__Work order__.
Among the entries that follow, find every line with the word "than" and copy it.

__Task data__.
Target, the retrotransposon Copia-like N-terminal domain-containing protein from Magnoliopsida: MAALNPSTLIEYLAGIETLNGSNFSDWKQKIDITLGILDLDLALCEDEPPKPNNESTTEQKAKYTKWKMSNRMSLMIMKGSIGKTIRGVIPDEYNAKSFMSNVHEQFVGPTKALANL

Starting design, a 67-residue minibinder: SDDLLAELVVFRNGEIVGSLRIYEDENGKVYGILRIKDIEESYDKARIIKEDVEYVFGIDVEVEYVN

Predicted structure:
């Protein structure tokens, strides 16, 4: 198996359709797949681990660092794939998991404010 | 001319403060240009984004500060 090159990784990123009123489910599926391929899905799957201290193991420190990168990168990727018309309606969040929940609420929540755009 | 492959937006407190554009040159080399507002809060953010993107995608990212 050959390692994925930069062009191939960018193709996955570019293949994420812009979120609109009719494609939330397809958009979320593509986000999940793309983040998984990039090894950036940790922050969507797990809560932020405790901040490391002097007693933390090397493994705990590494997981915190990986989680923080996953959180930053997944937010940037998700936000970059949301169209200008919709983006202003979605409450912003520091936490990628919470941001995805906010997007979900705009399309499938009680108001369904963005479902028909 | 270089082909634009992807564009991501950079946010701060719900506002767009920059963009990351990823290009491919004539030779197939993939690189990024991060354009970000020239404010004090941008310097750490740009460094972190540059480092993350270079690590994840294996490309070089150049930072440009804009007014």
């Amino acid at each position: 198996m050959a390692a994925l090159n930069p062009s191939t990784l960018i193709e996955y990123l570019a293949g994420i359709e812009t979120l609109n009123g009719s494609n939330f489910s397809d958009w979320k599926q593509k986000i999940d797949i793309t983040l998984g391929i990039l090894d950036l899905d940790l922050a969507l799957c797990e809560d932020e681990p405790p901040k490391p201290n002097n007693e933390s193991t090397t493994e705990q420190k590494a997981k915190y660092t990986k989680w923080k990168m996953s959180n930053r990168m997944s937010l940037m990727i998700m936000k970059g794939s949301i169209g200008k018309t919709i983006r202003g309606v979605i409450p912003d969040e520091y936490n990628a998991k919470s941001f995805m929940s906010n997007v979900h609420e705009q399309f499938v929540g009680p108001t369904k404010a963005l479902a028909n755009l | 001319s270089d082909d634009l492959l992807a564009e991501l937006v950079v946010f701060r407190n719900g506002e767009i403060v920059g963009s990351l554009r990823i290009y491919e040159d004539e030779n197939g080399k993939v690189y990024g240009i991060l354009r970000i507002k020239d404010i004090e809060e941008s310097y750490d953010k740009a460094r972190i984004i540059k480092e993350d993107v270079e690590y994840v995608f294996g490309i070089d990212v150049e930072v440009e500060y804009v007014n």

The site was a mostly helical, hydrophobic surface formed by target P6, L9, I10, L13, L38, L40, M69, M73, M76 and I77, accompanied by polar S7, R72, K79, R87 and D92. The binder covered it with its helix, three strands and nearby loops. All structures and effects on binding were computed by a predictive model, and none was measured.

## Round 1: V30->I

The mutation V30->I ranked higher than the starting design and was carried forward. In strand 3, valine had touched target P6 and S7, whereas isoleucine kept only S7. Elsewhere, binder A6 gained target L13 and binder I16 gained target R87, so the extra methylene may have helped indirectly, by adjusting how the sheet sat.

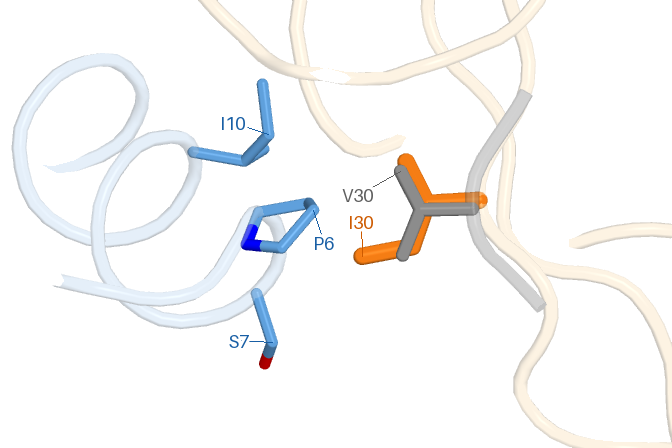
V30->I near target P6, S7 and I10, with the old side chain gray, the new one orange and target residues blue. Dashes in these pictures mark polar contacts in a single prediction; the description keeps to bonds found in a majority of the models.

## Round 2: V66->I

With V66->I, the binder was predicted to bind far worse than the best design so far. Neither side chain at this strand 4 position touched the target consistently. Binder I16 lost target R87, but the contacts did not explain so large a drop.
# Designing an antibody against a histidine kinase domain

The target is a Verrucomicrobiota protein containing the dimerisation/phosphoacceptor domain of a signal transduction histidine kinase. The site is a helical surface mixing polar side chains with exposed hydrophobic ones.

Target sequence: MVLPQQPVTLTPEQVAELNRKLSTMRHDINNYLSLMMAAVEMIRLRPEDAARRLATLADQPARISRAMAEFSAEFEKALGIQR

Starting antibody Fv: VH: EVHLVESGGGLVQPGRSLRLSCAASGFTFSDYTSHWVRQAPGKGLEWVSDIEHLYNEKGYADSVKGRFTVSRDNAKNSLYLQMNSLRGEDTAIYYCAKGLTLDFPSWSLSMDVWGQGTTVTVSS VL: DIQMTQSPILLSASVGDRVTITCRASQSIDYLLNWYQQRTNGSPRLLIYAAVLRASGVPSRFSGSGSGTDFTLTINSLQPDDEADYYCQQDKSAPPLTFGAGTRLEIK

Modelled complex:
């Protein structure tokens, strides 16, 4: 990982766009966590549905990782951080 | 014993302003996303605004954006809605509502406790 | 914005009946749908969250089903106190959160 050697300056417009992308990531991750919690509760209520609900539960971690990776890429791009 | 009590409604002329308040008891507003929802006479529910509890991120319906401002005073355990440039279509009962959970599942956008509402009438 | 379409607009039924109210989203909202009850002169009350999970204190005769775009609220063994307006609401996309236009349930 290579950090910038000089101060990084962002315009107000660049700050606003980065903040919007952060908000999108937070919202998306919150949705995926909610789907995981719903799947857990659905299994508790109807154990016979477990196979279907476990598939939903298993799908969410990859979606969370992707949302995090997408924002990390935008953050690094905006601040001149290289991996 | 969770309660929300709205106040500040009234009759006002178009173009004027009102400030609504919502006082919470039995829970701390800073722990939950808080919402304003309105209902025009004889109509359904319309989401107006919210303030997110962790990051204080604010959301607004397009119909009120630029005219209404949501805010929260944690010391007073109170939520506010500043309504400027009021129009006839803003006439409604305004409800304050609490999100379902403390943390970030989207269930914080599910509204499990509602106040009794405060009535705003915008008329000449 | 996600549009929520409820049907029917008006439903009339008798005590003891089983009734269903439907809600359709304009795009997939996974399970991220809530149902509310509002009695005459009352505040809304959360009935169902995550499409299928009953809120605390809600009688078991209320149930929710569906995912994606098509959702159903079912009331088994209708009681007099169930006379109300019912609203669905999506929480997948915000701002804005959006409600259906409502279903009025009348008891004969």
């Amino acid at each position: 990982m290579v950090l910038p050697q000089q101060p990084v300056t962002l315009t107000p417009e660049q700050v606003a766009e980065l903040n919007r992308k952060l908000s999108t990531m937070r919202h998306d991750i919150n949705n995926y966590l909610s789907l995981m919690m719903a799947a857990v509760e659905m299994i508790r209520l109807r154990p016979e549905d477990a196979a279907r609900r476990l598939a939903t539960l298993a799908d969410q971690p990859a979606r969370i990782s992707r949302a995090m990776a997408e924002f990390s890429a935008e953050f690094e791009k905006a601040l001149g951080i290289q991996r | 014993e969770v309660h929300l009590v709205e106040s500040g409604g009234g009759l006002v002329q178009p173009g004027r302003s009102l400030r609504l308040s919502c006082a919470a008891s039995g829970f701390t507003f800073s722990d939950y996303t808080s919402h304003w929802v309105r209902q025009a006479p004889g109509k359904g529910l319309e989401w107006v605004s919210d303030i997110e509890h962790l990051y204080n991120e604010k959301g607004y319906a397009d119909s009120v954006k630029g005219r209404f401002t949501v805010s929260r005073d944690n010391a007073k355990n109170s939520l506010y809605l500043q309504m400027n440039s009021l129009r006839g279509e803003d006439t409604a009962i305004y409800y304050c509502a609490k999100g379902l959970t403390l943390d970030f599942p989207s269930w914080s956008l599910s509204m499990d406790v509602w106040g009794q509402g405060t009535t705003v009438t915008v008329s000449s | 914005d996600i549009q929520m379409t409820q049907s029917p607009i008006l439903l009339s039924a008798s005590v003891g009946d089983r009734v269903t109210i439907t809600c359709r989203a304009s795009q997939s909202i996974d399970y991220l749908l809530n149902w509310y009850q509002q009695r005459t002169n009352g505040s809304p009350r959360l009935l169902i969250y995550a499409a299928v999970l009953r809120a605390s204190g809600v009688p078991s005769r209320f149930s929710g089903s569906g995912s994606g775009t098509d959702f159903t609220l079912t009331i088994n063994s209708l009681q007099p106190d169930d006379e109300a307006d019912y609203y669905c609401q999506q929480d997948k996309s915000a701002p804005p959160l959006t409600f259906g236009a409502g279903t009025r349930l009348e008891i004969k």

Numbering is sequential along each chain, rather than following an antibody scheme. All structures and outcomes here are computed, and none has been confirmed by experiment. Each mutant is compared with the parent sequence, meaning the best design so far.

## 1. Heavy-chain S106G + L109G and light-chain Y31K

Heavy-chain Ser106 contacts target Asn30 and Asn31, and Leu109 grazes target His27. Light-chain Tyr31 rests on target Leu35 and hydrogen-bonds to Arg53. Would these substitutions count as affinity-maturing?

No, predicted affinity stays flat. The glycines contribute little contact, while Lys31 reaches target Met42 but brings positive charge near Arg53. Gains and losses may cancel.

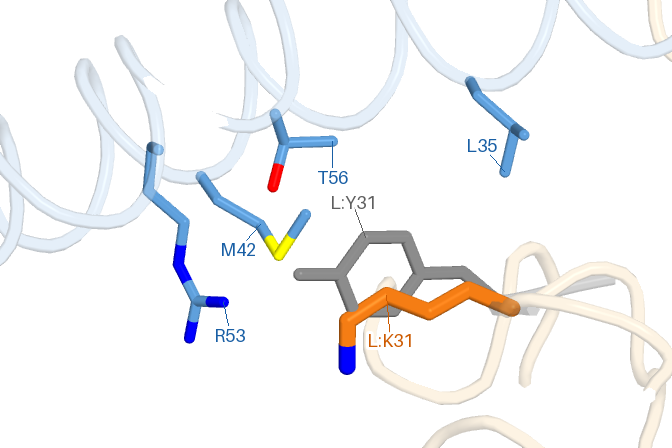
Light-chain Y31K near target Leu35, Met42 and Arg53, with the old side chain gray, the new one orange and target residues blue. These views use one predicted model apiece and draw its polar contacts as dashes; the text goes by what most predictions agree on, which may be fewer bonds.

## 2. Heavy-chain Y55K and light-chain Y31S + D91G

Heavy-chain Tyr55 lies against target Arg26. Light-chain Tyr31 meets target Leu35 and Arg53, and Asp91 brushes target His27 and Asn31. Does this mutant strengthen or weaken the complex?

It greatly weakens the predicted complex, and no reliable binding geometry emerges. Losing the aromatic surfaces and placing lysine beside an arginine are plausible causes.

__Exercise answer__.
The mutation V30->I ranked higher than the starting design and was carried forward. In strand 3, valine had touched target P6 and S7, whereas isoleucine kept only S7. Elsewhere, binder A6 gained target L13 and binder I16 gained target R87, so the extra methylene may have helped indirectly, by adjusting how the sheet sat.
With V66->I, the binder was predicted to bind far worse than the best design so far. Neither side chain at this strand 4 position touched the target consistently. Binder I16 lost target R87, but the contacts did not explain so large a drop.
Numbering is sequential along each chain, rather than following an antibody scheme. All structures and outcomes here are computed, and none has been confirmed by experiment. Each mutant is compared with the parent sequence, meaning the best design so far.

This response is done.